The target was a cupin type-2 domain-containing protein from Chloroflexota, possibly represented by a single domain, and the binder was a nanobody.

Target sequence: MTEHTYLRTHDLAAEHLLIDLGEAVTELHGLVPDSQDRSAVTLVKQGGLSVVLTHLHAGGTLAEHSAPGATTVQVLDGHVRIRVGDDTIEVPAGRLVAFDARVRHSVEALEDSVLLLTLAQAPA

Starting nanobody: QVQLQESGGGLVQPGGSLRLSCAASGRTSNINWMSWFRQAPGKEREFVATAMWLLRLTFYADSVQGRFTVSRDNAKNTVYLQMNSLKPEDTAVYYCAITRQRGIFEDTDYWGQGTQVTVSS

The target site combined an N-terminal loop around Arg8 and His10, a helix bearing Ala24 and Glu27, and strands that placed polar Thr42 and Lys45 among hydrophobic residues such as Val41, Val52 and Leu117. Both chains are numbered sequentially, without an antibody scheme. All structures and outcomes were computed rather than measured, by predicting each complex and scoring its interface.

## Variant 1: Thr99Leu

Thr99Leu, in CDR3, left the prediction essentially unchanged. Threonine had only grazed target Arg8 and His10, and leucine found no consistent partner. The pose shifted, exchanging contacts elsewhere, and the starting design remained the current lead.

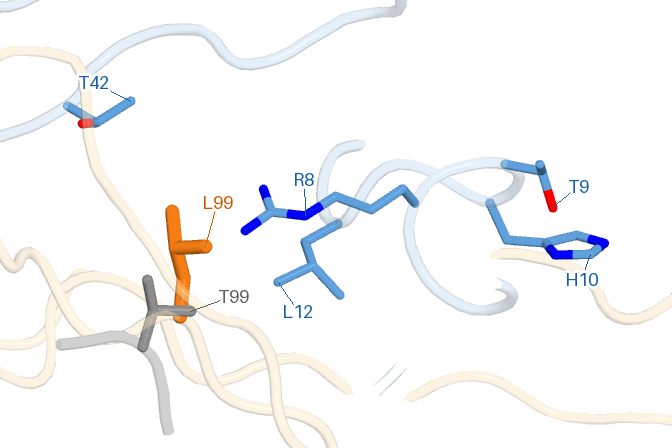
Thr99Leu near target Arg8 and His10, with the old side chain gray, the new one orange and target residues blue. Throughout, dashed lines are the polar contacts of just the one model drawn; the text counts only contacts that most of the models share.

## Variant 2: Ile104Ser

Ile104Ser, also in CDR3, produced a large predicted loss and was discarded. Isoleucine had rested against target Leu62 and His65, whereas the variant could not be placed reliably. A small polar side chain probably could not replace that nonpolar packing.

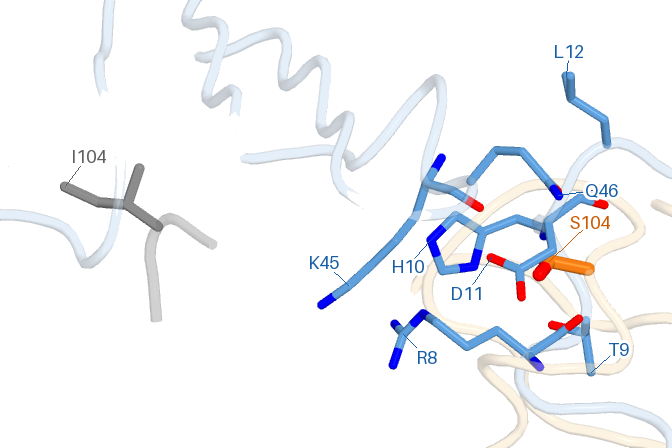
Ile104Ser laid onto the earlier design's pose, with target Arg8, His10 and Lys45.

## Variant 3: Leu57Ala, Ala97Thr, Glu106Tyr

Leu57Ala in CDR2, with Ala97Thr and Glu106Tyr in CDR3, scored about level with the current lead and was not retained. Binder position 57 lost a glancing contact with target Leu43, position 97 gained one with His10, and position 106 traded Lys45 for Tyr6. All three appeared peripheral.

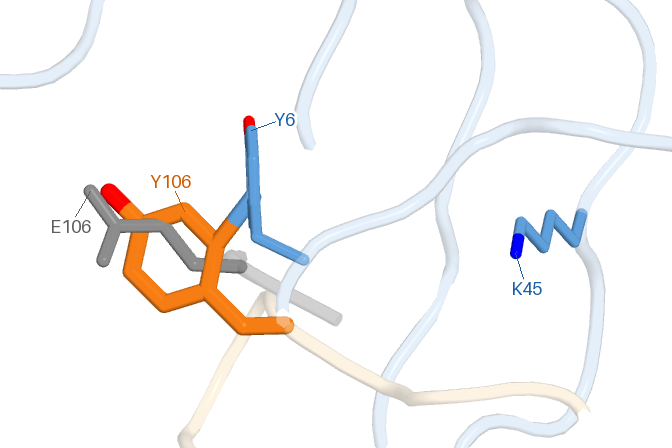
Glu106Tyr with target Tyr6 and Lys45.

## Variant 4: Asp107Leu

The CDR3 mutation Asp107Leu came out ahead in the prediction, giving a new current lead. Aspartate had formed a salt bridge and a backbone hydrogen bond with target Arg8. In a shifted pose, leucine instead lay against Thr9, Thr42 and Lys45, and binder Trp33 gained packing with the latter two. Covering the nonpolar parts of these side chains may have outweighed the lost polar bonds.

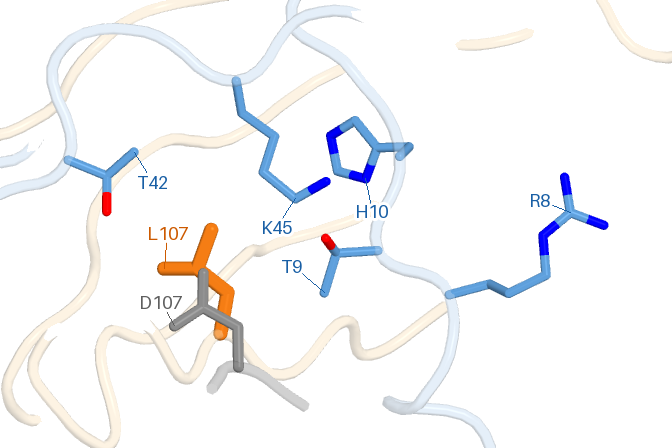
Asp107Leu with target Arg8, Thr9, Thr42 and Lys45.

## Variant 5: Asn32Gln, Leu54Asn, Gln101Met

+++

Restate the lines above from the one containing "## Variant 2: Ile104Ser" through the one containing "## Variant 4: Asp107Leu", inclusive, exactly and without pictures.

## Variant 2: Ile104Ser

Ile104Ser, also in CDR3, produced a large predicted loss and was discarded. Isoleucine had rested against target Leu62 and His65, whereas the variant could not be placed reliably. A small polar side chain probably could not replace that nonpolar packing.

Ile104Ser laid onto the earlier design's pose, with target Arg8, His10 and Lys45.

## Variant 3: Leu57Ala, Ala97Thr, Glu106Tyr

Leu57Ala in CDR2, with Ala97Thr and Glu106Tyr in CDR3, scored about level with the current lead and was not retained. Binder position 57 lost a glancing contact with target Leu43, position 97 gained one with His10, and position 106 traded Lys45 for Tyr6. All three appeared peripheral.

Glu106Tyr with target Tyr6 and Lys45.

## Variant 4: Asp107Leu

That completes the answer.